### Task material

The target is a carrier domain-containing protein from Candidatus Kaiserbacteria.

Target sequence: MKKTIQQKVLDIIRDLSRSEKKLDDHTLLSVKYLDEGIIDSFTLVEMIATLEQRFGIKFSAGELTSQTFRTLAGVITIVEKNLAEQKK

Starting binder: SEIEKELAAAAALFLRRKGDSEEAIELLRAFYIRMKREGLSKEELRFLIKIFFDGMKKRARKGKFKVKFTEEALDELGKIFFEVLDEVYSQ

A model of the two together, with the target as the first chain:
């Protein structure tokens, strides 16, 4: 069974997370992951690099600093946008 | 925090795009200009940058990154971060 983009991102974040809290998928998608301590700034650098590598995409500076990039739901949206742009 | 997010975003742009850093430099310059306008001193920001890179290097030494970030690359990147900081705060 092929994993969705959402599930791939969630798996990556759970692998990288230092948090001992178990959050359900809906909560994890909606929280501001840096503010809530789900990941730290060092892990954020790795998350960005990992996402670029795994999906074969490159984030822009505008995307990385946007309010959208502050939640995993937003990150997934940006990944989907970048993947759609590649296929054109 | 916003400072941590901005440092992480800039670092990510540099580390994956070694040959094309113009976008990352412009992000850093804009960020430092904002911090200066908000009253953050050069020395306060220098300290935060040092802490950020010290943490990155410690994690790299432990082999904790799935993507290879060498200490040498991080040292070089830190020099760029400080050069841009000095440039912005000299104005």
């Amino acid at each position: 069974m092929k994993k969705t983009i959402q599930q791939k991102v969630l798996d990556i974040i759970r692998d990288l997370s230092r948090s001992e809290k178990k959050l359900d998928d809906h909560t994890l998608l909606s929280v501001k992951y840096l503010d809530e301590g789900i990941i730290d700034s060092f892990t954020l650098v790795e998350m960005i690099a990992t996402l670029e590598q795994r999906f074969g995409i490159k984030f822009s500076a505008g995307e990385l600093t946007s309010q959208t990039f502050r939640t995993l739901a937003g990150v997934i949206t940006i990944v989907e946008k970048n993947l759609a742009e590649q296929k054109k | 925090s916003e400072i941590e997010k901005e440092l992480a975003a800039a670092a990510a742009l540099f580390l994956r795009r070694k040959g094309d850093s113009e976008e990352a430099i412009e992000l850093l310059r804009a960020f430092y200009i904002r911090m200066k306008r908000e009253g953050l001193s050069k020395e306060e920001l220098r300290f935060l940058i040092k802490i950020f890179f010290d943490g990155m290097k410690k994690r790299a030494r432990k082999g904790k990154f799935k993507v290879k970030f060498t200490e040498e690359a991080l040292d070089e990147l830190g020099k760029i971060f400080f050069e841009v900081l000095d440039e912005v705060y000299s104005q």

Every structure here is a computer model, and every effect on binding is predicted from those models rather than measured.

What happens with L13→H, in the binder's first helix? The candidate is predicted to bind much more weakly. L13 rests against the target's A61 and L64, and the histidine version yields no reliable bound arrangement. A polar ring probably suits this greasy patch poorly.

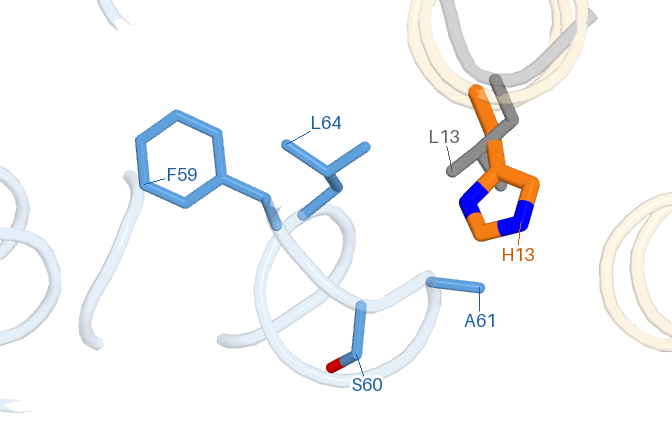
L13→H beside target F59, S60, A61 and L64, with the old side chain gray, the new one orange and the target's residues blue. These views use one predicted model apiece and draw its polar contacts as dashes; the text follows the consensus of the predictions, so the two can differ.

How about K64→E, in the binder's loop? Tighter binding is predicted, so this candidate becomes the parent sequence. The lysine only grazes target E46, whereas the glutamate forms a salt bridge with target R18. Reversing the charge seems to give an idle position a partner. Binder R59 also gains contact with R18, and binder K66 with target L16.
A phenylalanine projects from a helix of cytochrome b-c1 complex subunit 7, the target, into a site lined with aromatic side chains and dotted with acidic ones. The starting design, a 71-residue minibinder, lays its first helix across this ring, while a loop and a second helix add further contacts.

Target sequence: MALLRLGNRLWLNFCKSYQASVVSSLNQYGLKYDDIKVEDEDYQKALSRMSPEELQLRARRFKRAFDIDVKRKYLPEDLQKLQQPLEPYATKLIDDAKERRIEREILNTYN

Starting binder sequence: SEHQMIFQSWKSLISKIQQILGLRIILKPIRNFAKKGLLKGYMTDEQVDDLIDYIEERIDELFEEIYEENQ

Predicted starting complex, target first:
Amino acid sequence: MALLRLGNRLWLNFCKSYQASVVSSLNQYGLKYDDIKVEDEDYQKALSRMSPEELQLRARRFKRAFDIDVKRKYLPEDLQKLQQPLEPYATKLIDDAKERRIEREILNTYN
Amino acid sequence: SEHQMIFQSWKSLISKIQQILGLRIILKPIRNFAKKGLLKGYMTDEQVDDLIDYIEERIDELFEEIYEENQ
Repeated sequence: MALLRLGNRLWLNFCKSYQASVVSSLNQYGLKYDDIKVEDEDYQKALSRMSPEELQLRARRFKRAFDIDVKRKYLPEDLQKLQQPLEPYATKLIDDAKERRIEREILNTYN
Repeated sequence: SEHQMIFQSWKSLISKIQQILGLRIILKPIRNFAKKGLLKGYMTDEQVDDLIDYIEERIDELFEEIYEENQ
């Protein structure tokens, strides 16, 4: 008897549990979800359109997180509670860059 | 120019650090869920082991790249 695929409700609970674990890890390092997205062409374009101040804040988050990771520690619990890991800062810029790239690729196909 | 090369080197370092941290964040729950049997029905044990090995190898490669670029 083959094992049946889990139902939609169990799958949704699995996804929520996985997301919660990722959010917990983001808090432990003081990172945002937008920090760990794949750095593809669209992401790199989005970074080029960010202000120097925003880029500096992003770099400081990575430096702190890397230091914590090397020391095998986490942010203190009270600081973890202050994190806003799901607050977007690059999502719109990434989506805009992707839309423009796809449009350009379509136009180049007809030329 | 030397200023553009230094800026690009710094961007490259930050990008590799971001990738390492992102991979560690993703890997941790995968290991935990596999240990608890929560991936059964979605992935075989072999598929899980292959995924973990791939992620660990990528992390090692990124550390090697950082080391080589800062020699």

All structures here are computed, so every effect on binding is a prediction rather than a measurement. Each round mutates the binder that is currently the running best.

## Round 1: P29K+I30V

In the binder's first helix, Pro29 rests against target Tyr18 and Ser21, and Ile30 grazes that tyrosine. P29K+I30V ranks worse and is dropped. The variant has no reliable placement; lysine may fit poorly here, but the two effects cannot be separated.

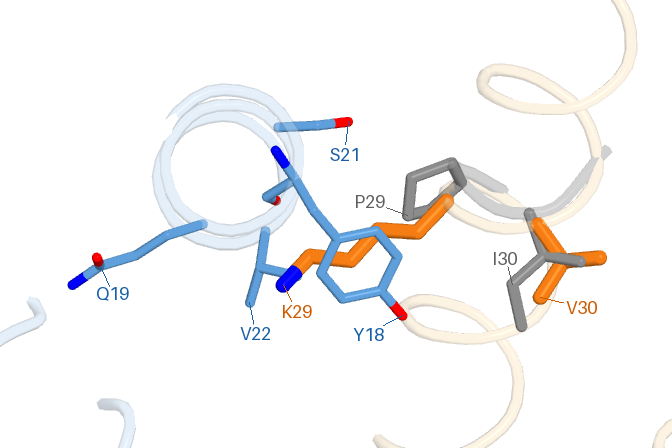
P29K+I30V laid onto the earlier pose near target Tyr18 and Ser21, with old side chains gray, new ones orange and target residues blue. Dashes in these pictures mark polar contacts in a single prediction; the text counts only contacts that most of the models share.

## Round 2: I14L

### Exercise instructions
Only an exact copy of the listing above, from its first line up to and including the line with "16, 4: 069974997370992951690099600093946008", counts as the answer.

### Exercise answer
The target is a carrier domain-containing protein from Candidatus Kaiserbacteria.

Target sequence: MKKTIQQKVLDIIRDLSRSEKKLDDHTLLSVKYLDEGIIDSFTLVEMIATLEQRFGIKFSAGELTSQTFRTLAGVITIVEKNLAEQKK

Starting binder: SEIEKELAAAAALFLRRKGDSEEAIELLRAFYIRMKREGLSKEELRFLIKIFFDGMKKRARKGKFKVKFTEEALDELGKIFFEVLDEVYSQ

A model of the two together, with the target as the first chain:
């Protein structure tokens, strides 16, 4: 069974997370992951690099600093946008 | 925090795009200009940058990154971060 983009991102974040809290998928998608301590700034650098590598995409500076990039739901949206742009 | 997010975003742009850093430099310059306008001193920001890179290097030494970030690359990147900081705060 092929994993969705959402599930791939969630798996990556759970692998990288230092948090001992178990959050359900809906909560994890909606929280501001840096503010809530789900990941730290060092892990954020790795998350960005990992996402670029795994999906074969490159984030822009505008995307990385946007309010959208502050939640995993937003990150997934940006990944989907970048993947759609590649296929054109 | 916003400072941590901005440092992480800039670092990510540099580390994956070694040959094309113009976008990352412009992000850093804009960020430092904002911090200066908000009253953050050069020395306060220098300290935060040092802490950020010290943490990155410690994690790299432990082999904790799935993507290879060498200490040498991080040292070089830190020099760029400080050069841009000095440039912005000299104005």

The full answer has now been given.